The configurations of network devices contain a significant amount of security-related and proprietary information (for example, RADIUS [
RFC 2865] or TACACS+ [
TACACS] secrets). Exposing these to a third party to load onto a new device (or using an auto-install technique that fetches an unencrypted configuration file via TFTP [
RFC 1350]) or something similar is an unacceptable security risk for many operators, and so they send employees to remote locations to perform the initial configuration work; this costs time and money.
There are some workarounds to this, such as asking the vendor to preconfigure the device before shipping it; asking the remote support to install a terminal server; providing a minimal, unsecured configuration and using that to bootstrap to a complete configuration; etc. However, these are often clumsy and have security issues. As an example, in the terminal server case, the console port connection could be easily snooped.
An ideal solution in this space would protect both the confidentiality of device configuration in transit and the authenticity (and authorization status) of configuration to be used by the device. The mechanism described in this document only addresses the former and makes no effort to do the latter, with the device accepting any configuration file that comes its way and is encrypted to the device's key (or not encrypted, as the case may be). Other solutions (such as [
RFC 8572], [
BRSKI], and other voucher-based methods) are more fully featured but also require more complicated machinery. This document describes something much simpler, at the cost of only providing limited protection.
This document layers security onto existing auto-install solutions (one example of which is [
Cisco_AutoInstall]) to provide a method to initially configure new devices while maintaining (limited) confidentiality of the initial configuration. It is optimized for simplicity, for both the implementor and the operator. It is explicitly not intended to be a fully featured system for managing installed devices nor is it intended to solve all use cases; rather, it is a simple targeted solution to solve a common operational issue where the network device has been delivered, fiber has been laid (as appropriate), and there is no trusted member of the operator's staff to perform the initial configuration. This solution is only intended to increase confidentiality of the information in the configuration file and does not protect the device itself from loading a malicious configuration.

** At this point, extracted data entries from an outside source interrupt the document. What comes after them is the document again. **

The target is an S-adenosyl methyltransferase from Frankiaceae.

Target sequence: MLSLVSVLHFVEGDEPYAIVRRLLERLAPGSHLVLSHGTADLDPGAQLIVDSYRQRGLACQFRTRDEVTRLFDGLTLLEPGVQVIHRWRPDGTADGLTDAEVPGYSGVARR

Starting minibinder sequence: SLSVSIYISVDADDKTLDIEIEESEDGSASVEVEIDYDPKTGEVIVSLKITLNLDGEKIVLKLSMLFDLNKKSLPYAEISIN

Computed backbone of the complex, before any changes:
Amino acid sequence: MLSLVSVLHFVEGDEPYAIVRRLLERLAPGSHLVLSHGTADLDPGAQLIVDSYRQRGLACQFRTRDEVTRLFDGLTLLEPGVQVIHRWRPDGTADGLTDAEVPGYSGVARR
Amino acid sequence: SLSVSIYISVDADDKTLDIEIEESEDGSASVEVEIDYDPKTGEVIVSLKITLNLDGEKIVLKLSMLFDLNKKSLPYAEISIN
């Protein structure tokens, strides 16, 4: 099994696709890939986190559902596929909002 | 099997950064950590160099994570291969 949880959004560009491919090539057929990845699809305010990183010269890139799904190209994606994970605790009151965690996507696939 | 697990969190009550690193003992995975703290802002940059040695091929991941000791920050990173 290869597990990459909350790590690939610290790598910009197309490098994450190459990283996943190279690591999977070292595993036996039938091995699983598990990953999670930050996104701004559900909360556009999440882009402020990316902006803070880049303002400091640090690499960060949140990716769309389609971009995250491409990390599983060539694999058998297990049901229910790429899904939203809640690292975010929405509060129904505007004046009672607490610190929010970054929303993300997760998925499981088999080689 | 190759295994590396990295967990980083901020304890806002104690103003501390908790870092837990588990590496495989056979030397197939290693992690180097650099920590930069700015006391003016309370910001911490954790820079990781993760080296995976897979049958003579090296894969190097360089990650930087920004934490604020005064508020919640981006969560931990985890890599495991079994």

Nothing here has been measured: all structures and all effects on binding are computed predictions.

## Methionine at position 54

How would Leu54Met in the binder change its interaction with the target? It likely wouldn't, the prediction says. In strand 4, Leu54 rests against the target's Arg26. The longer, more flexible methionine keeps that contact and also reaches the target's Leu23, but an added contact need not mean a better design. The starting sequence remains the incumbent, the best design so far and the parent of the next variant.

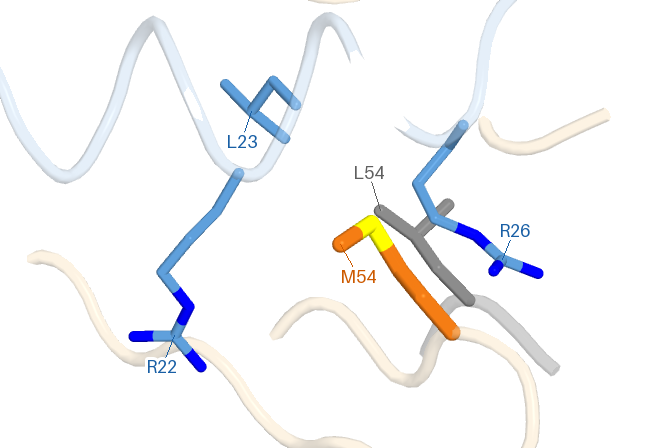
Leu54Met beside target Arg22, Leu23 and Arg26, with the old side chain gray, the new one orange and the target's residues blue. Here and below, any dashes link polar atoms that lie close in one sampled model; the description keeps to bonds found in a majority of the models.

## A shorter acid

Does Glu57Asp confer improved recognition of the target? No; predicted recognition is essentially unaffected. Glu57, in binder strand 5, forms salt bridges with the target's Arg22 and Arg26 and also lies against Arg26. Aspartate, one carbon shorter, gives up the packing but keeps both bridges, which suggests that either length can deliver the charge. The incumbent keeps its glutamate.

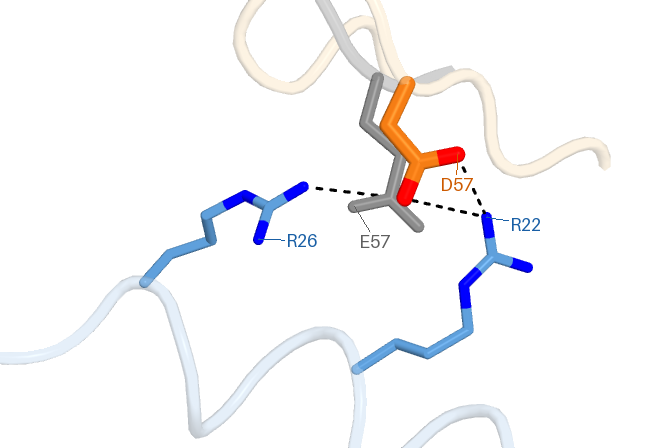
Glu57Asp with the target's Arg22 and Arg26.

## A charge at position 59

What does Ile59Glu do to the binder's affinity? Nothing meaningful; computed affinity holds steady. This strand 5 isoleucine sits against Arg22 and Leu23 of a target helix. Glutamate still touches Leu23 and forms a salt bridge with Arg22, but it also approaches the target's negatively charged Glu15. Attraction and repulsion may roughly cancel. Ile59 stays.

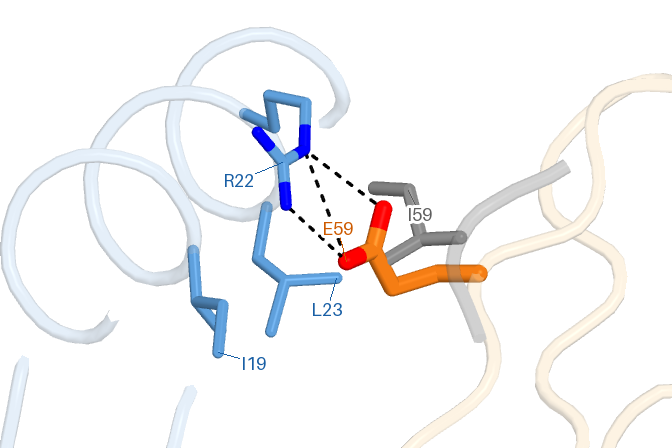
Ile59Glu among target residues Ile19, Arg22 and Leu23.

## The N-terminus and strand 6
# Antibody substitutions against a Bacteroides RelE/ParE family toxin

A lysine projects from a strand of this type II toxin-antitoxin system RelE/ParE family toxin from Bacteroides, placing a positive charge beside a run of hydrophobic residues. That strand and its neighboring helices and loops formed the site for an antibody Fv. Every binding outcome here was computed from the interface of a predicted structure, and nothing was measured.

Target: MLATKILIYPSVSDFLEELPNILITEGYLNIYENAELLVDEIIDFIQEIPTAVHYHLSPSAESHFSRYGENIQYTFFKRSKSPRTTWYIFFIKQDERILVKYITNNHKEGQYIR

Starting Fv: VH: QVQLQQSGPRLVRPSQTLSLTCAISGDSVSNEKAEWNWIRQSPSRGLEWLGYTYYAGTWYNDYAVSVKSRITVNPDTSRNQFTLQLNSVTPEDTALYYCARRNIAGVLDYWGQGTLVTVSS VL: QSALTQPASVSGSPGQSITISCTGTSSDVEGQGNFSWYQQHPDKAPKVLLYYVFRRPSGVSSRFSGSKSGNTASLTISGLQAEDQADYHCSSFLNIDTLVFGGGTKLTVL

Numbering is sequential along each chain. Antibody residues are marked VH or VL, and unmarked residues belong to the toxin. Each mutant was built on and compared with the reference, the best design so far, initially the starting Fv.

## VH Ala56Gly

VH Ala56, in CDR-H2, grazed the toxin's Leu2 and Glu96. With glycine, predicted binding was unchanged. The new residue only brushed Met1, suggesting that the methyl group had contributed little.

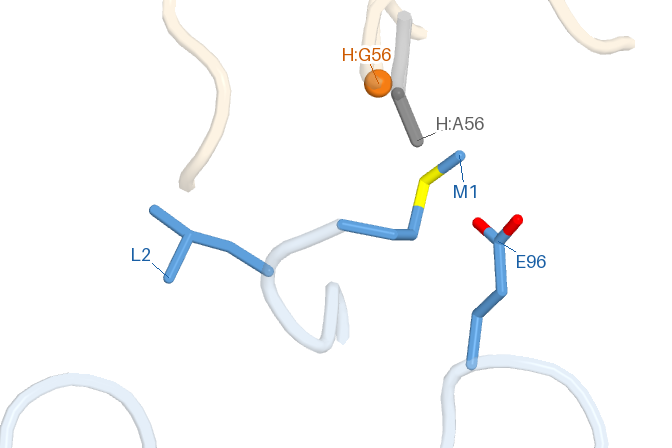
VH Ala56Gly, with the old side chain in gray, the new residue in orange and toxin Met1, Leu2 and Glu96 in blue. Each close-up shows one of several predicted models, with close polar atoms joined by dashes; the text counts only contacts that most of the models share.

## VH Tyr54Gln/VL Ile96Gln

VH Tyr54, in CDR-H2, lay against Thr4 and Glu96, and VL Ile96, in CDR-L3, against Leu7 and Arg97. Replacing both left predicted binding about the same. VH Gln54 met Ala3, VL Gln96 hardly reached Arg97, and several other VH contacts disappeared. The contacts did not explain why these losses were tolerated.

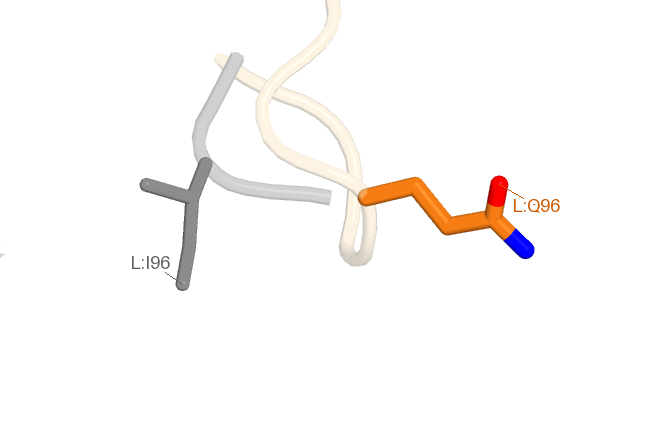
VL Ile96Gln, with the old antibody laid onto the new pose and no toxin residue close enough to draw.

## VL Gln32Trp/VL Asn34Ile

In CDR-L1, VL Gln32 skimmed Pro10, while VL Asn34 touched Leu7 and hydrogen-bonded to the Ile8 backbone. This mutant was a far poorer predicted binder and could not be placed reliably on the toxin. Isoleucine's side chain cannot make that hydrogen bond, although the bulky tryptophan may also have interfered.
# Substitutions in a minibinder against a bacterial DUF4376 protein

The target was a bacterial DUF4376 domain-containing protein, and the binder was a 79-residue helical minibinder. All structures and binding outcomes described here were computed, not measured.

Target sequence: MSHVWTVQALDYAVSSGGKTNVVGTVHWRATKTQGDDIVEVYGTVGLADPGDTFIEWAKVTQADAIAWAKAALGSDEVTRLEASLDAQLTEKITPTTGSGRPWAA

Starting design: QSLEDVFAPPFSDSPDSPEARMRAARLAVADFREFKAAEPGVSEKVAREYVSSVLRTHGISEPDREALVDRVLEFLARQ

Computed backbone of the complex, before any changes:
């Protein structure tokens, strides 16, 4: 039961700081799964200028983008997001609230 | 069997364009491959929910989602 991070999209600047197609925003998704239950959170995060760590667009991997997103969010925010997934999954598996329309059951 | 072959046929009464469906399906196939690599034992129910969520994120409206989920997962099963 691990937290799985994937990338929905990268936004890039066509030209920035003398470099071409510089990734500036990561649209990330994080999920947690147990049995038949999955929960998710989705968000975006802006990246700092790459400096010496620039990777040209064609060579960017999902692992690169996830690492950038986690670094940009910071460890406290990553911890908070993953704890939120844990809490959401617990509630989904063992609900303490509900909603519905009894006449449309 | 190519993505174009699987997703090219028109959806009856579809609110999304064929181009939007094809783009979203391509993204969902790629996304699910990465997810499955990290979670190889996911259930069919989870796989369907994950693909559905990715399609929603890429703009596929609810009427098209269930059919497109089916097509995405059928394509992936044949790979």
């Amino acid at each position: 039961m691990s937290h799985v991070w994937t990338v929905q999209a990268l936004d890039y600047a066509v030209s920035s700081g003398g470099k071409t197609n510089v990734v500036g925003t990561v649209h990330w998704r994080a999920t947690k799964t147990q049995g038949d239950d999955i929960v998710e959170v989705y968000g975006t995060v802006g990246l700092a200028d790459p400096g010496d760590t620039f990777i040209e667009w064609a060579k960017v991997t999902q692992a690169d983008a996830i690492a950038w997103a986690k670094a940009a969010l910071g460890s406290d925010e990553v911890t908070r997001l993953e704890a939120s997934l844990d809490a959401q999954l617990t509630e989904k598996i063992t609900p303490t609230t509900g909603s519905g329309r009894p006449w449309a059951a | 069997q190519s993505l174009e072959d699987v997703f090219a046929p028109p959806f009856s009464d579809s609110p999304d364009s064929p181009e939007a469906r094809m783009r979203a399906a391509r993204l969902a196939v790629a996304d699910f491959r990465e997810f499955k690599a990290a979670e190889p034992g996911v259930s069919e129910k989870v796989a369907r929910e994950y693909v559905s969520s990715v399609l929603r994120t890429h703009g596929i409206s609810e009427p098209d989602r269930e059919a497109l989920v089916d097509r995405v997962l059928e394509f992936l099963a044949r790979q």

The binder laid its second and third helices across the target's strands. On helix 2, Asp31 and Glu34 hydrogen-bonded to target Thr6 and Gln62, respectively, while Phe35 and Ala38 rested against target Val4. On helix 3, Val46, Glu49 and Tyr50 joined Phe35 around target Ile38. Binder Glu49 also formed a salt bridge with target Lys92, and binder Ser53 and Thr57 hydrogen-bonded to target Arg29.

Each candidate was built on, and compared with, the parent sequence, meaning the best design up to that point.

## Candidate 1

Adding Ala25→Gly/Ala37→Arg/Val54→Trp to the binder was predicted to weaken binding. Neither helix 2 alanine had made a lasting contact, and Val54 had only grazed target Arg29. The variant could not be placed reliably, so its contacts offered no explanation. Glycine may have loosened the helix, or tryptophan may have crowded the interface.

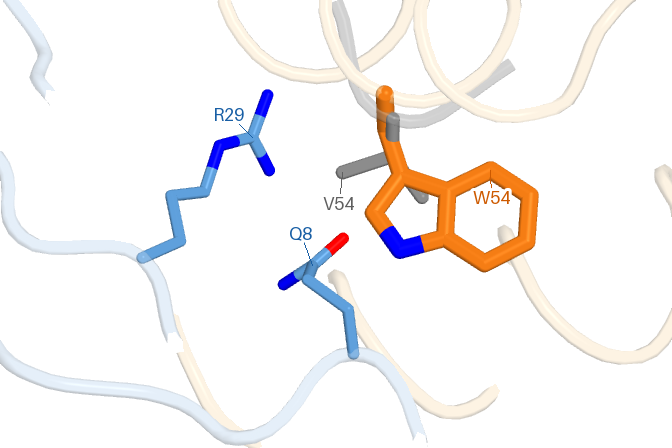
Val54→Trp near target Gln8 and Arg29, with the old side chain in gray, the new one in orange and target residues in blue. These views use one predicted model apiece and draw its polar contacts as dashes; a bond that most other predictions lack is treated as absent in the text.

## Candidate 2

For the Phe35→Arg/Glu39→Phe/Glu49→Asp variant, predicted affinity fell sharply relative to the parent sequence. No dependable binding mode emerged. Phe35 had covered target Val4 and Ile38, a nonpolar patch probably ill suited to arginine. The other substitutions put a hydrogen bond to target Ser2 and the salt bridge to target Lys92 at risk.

This document describes a concept and some example ways of implementing this concept. As devices have different capabilities and use different configuration paradigms, one method will not suit all, and so it is expected that vendors will differ in exactly how they implement this.
This solution is specifically designed to be a simple method on top of exiting device functionality. If devices do not support this new method, they can continue to use the existing functionality. In addition, operators can choose to use this to protect their configuration information or can continue to use the existing functionality.
The issue of securely installing devices is in no way a new issue nor is it limited to network devices; it occurs when deploying servers, PCs, Internet of Things (IoT) devices, and in many other situations. While the solution described in this document is obvious (encrypt the config, then decrypt it with a device key), this document only discusses the use for network devices, such as routers and switches.